I want everyone to be able to enjoy this delicious dish.
It's usually thought of as a quintessential English dish, but was actually invented by an Italian, its history is documented, and it's not even that old, less than 200 years old.
When I learned this I tried it with Italian sausage and I've never looked back. Where I live in Ontario you can't get a good English sausage for love nor money anyway, so, problem solved. You can use any sausage, and those with a herb flavour are wonderful, if you can obtain them.
Anyway, there are three steps that are vital to make this dish a success.
1. The right batter.
2. A HOT pan.
3. A HOT oven.
For this reason (all this heat) this is not a recipe suitable for children. Please bear that in mind.

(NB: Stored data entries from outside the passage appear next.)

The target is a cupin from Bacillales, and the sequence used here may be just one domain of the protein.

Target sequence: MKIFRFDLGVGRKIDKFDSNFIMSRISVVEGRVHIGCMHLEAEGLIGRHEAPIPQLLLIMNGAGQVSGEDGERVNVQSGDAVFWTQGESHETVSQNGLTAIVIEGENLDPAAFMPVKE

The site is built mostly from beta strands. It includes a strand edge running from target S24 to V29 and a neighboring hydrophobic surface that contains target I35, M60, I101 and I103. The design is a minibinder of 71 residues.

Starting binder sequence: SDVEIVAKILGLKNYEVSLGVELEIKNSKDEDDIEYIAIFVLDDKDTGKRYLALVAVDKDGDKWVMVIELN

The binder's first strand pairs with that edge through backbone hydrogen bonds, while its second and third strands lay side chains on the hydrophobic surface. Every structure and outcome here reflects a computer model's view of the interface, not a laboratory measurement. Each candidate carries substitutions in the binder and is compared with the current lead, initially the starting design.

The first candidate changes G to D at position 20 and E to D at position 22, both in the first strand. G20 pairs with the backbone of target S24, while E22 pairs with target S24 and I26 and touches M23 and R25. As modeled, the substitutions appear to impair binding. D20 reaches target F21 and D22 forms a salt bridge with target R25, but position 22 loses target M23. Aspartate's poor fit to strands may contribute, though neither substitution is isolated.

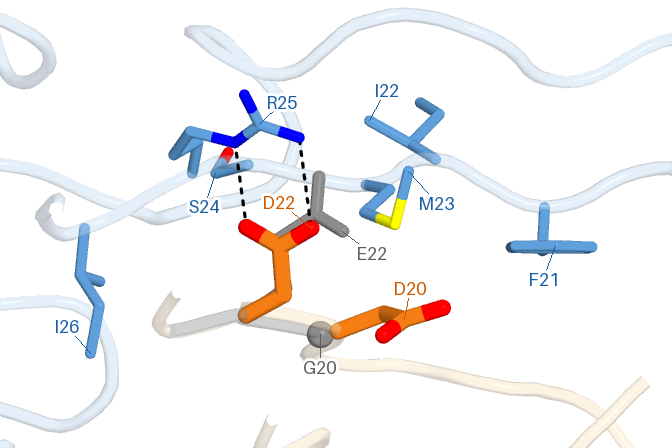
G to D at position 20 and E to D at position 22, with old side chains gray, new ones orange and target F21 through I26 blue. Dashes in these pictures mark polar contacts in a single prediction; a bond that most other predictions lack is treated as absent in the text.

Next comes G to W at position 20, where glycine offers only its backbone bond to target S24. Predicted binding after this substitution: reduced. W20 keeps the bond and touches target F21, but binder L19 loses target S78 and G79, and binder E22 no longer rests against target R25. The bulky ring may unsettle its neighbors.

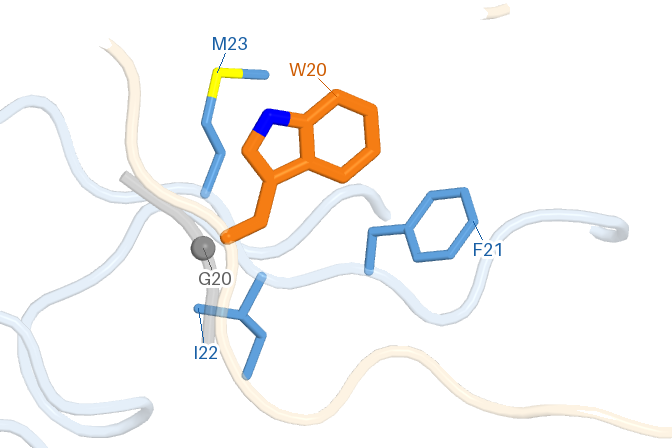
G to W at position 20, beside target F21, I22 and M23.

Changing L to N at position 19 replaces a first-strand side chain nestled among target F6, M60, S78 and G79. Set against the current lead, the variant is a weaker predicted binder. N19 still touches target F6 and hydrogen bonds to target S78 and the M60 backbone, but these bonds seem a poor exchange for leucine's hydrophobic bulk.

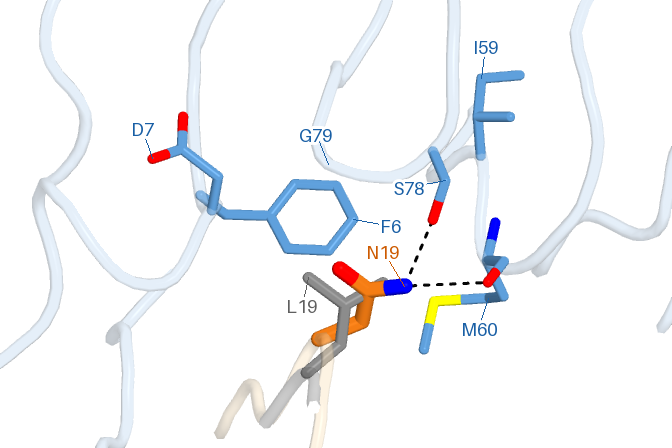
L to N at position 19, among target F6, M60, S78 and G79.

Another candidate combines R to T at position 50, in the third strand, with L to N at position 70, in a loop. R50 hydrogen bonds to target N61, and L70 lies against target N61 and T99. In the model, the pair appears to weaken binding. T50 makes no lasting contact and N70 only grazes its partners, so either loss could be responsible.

OK, so pre-heating that oven is critical. Turn it up to HOT. If it isn't 100% clean it may even smoke as stuff burns off the inside, vent that out if need be, LOL. So for an electric oven you need it at 450F/230C.
While it heats up, arrange your sausages in a deep dish, such as a lasagne dish. Glass is easier to clean afterwards. Bake the sausages until they start to change colour. At this point THEY are hot. It's a good idea to place this on a larger oven tray just in case.

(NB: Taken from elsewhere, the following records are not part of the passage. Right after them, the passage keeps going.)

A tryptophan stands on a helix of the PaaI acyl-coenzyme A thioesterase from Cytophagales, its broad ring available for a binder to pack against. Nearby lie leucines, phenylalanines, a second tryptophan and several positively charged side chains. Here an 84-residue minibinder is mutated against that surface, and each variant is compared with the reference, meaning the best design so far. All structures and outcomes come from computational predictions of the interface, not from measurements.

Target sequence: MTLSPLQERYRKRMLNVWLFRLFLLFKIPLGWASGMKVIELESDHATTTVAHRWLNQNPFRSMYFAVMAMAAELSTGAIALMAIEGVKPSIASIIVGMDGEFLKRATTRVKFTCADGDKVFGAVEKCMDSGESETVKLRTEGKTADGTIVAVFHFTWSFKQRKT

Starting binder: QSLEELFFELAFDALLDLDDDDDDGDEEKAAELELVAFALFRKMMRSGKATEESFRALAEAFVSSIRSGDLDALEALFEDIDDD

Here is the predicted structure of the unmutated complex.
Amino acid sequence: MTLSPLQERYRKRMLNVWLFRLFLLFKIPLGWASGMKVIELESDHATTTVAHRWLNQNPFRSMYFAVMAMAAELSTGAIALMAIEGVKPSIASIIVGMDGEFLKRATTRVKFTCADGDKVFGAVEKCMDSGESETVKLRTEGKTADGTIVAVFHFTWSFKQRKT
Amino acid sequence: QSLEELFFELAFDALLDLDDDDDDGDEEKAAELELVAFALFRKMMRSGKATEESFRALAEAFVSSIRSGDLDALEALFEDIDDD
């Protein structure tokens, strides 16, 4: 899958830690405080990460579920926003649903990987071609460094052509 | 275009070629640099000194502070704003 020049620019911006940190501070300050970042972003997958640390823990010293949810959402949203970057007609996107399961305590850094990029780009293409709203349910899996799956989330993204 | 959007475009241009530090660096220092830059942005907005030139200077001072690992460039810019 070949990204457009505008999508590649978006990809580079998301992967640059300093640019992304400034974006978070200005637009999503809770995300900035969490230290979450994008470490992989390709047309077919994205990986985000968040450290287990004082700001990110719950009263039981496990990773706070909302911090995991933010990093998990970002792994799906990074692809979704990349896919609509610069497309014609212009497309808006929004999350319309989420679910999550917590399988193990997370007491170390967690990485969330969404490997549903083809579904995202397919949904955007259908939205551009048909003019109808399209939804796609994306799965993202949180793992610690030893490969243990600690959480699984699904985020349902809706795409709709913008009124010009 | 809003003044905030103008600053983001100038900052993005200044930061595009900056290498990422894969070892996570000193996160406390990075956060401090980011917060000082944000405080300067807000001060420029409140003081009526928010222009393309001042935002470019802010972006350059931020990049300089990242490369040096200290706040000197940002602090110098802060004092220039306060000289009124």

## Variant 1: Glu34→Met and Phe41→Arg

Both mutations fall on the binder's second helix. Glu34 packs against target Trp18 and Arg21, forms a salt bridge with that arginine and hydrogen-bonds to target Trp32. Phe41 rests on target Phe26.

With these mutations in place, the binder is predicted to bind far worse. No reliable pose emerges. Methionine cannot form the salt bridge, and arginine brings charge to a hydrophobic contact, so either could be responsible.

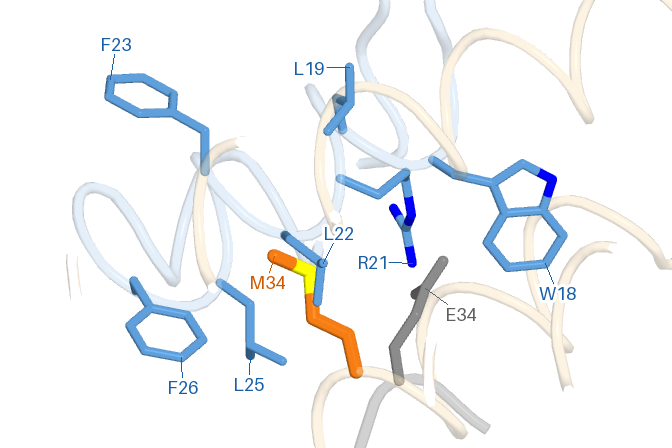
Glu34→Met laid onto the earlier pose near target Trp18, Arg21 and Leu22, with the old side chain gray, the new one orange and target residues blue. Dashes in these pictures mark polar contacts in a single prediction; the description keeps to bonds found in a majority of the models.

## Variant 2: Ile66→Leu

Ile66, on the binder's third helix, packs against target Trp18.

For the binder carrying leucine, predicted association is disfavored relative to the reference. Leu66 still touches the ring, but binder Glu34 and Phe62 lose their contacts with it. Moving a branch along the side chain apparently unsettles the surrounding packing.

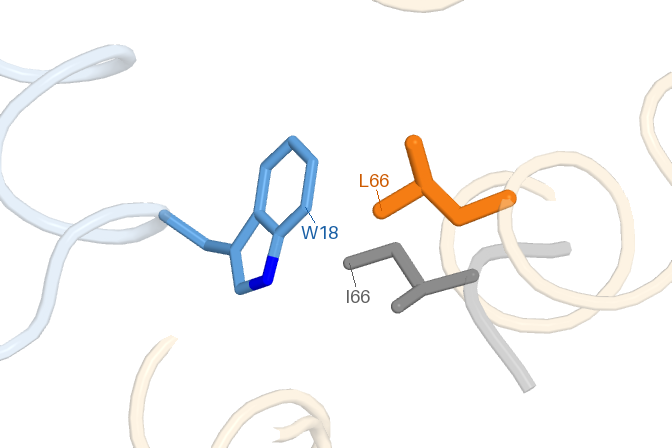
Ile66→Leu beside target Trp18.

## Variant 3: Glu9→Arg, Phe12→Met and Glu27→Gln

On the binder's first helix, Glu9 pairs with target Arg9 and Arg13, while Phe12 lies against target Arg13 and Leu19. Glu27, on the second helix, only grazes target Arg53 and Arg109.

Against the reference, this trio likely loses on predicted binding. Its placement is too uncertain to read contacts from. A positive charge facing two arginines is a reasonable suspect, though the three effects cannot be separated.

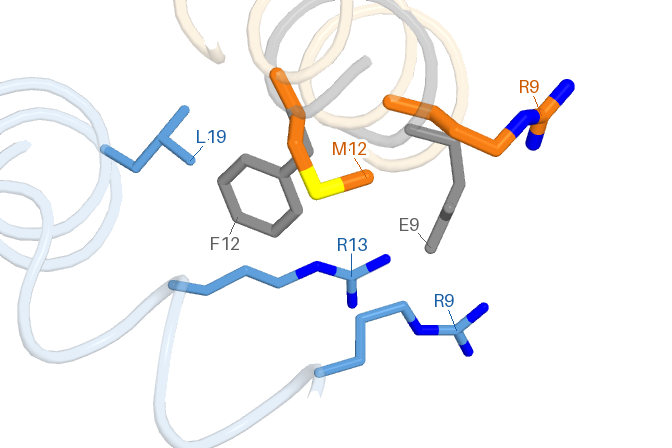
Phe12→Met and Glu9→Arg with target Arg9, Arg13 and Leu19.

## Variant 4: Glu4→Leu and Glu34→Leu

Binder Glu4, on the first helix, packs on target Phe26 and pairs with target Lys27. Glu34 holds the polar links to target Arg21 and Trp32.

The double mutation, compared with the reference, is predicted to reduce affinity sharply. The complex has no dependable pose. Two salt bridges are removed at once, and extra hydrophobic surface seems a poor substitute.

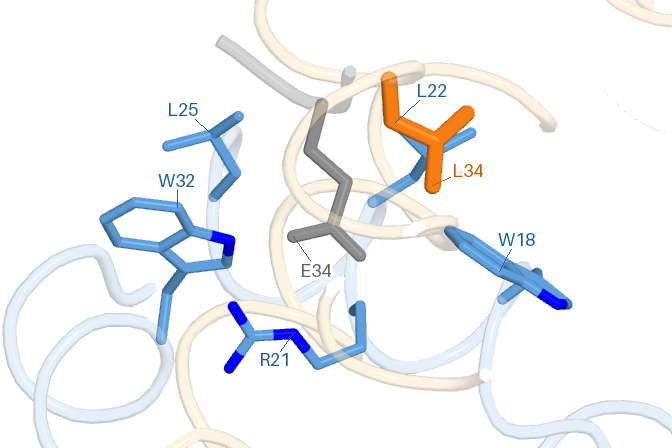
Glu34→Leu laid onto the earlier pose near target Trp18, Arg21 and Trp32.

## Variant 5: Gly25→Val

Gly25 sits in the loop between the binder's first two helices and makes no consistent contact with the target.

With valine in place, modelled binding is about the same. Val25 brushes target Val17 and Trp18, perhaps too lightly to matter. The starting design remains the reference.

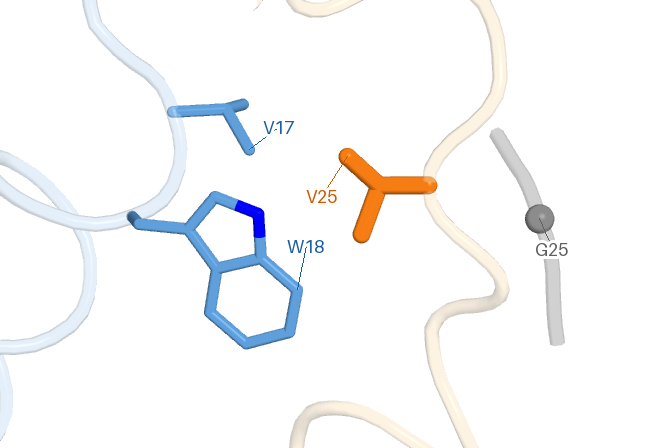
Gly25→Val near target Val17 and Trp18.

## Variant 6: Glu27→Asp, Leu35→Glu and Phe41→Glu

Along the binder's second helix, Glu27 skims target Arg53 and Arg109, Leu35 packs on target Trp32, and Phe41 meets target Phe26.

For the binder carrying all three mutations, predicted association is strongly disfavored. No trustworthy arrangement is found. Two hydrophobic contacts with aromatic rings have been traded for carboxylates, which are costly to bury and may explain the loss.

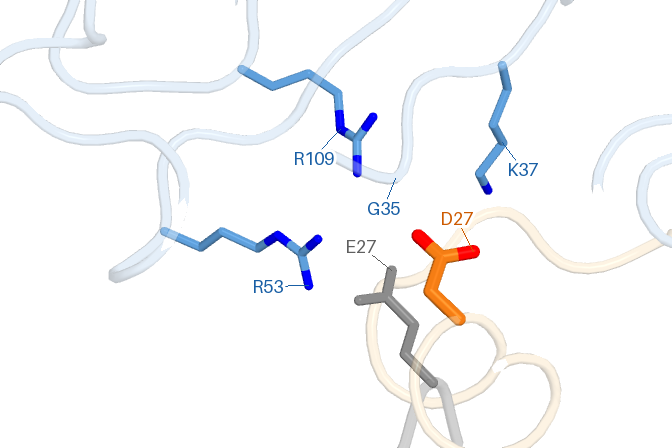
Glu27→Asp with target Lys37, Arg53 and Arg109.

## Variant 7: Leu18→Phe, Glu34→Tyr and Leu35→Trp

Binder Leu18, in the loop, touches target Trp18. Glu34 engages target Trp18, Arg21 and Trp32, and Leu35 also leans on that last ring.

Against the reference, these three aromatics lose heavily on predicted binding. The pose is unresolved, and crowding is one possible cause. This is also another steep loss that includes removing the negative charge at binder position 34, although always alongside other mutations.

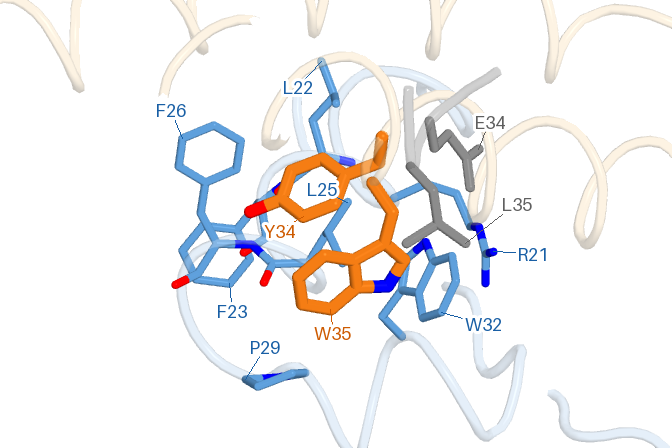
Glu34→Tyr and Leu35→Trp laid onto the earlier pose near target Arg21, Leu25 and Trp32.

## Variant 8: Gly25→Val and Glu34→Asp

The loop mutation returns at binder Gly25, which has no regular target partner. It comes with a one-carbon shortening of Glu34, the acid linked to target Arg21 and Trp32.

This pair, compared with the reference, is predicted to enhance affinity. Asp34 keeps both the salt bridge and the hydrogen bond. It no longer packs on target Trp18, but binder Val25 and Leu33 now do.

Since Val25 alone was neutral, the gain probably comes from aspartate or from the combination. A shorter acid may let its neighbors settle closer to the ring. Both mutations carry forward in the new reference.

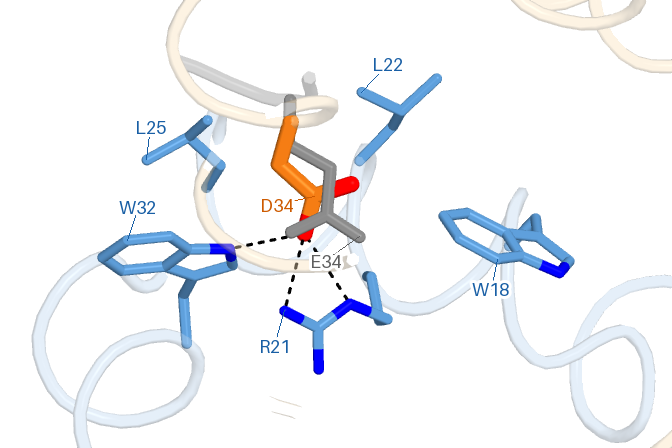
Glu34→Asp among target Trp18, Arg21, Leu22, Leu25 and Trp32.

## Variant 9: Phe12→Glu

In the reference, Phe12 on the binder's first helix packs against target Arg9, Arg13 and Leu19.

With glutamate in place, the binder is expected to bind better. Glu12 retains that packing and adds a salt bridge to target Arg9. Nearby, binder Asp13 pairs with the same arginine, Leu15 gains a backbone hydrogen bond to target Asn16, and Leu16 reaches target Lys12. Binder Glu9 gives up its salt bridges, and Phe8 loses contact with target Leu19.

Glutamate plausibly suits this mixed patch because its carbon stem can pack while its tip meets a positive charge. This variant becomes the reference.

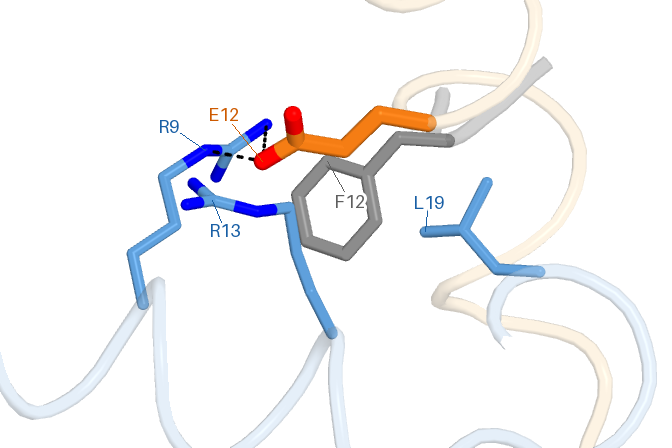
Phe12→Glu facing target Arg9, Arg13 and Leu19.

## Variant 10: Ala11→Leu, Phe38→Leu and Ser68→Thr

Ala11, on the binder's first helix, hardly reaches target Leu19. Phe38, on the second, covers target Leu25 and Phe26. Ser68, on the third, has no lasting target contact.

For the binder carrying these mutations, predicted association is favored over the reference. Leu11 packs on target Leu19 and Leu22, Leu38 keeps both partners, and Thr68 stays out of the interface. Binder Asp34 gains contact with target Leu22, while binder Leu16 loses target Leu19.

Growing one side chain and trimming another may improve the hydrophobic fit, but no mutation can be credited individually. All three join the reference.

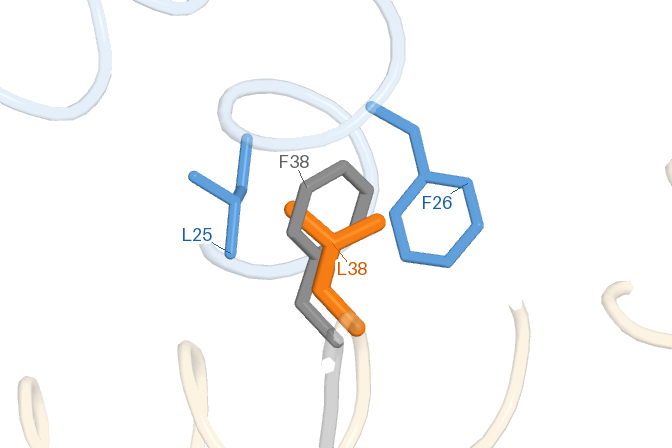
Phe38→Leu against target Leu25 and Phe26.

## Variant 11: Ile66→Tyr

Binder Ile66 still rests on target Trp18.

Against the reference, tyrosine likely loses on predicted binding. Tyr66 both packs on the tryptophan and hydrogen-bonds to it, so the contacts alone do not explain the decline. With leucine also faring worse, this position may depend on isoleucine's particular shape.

While the sausages cook, make your batter. Yorkshire pudding batter is all based on proportion by volume so you need a couple of measuring jugs. The following amount will be enough for four people over about half a dozen sausages.
Break 4 eggs into a cup, see where it measures to.
You will need the same amount of flour and the same amount of milk.
Put the flour and a pinch of salt in a bowl, and beat the eggs in well. Then beat the milk in slowly.
Now take your hot pan from the oven, run the fat from the sausages around the sides, then pour the batter in and put the whole thing back in the oven.
Do be careful with the instructions in italics there. It's very hot.
It is a matter of considerable argument among enthusiasts as to whether the oven should be turned down during the cooking time. I find that it can get too dark/crispy if you don't, so I give it 5 minutes to rise then I reduce the heat to 200C. It takes 20-30 minutres or so to cook depending on the size of the pan, but don't worry, it won't deflate if you open the door to check on it towards the end. It's the START that needs that punch of heat. So after 20 minutes, you can safely look, and you don't want to burn it.